The BS muscle is clinically relevant because it is the only muscle innervated by the common fibular portion of the sciatic nerve. High sciatic nerve lesions affecting the common fibular division can cause foot drop in patients, mimicking what is observed in distal peroneal neuropathy at the fibular head [
12]. In this case, needle EMG to examine the BS muscle is essential to localize the lesion. Patients with high sciatic nerve lesions and peroneal neuropathy at the fibular head show abnormal findings on fibular nerve conduction studies, whereas those with high sciatic lesions only show an abnormal EMG pattern on evaluation of the BS. Thus, for patients presenting with foot drop or weakness in ankle dorsiflexor muscles, needle EMG of the BS must be performed [
13]. Accordingly, a safe and accurate approach for needle placement must be identified to examine the BS. Despite previous studies recommending either the medial or lateral approach, our results suggest that the lateral approach should be preferred to increase the accuracy of measurement and reduce the risk of CFN injury.
Moreover, the site of the EMG needle insertion may serve as a guide for blind injections. In cases of flexed knee spasticity, large muscles of the posterior thigh such as the BL, semimembranosus muscle, or semitendinosus muscle are often targeted for botulinum toxin injection; however, as an alternative, the BS can be injected under ultrasonographic guidance or by using the blind technique [
14,
15]. When using the blind technique for administrating botulinum toxin injections, especially for flexed knee spasticity, our results can be useful in terms of increasing the success rate and lowering the rate of complications associated with misplaced injections.
Our study has several limitations. First, the number of dissected cadavers was small, although fresh cadavers were used. Second, an ultrasonographic technique was not performed for comparative purposes, and the actual relationships of the CFN and BS to the BL tendon could not be analyzed. In addition, because needle placement was not performed according to the techniques or insertion levels in the cadavers, the actual targeting rate and the actual risk of CFN injury could not be measured in this study. As the purpose of this study was to determine the optimal needle insertion site for examining the BS, only the needle placement levels and the directions of the approaches were compared. Further studies using ultrasonography in healthy subjects are needed to evaluate the real relationship of the CFN and BS to the BL tendon.

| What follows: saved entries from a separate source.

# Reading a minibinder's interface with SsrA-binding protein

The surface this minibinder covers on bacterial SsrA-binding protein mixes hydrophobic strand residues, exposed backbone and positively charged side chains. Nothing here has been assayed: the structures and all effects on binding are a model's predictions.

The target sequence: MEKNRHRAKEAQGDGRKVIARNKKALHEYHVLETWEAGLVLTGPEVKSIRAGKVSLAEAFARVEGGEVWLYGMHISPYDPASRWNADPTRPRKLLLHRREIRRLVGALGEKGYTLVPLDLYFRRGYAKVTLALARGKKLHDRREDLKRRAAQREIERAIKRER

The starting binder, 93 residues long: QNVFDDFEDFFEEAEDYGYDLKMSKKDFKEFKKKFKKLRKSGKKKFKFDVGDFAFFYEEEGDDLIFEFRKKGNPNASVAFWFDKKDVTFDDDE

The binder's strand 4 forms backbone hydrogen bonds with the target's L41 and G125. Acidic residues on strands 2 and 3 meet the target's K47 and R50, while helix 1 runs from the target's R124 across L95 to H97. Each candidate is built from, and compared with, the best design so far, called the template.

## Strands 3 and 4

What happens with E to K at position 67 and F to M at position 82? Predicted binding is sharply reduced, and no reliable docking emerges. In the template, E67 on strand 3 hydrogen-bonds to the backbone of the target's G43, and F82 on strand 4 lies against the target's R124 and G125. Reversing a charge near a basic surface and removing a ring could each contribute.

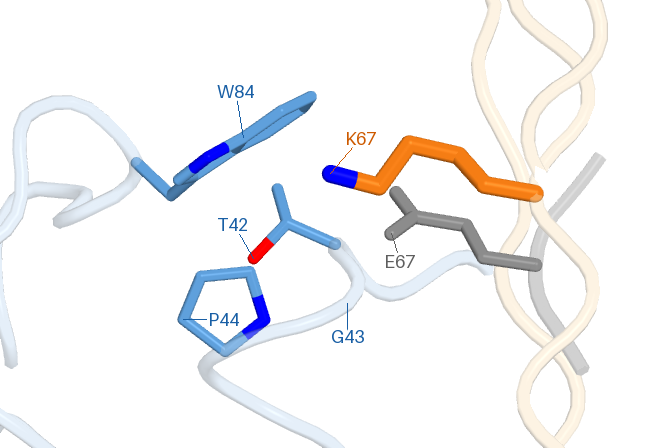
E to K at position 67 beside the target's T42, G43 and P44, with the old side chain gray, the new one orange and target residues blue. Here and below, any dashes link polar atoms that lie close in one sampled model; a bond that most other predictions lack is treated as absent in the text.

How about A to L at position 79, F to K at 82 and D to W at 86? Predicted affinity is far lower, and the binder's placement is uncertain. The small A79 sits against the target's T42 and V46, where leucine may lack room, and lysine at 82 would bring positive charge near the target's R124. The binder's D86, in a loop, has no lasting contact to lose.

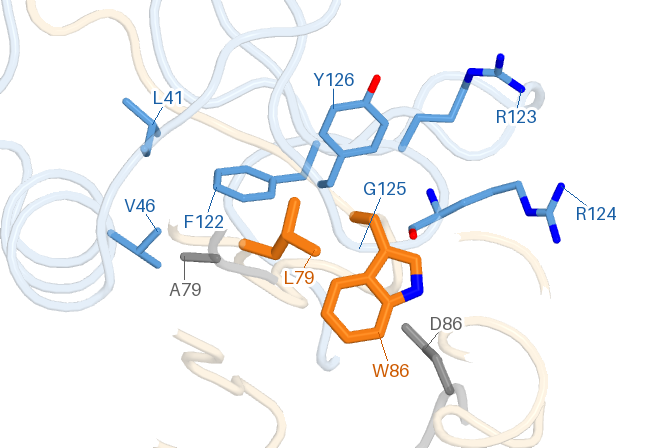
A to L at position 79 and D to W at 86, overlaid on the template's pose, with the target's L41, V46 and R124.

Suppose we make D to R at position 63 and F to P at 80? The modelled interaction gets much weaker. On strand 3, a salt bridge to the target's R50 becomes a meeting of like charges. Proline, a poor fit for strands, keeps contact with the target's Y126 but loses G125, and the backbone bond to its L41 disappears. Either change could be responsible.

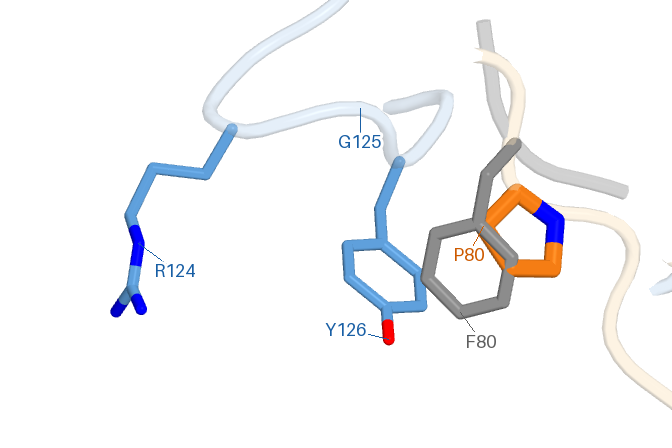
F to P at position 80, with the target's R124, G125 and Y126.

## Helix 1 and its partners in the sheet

As the BS shows high clinical relevance in terms of differentiating between the sites of peroneal nerve lesions above or below the knee, it should be examined using accurate and safe techniques. However, previous needle placement techniques for BS examination did not consider the anatomical characteristics of the BS and CFN in relation to the BL tendon. This lack of consideration may account for the low accuracy rate and the high risk of CFN injury associated with needle EMG of the BS. This cadaveric study demonstrated that the lateral approach for examining the BL tendon was safer than the medial approach. In addition, the more proximal insertion site around the upper apex of the popliteal fossa was more accurate than the distal insertional site.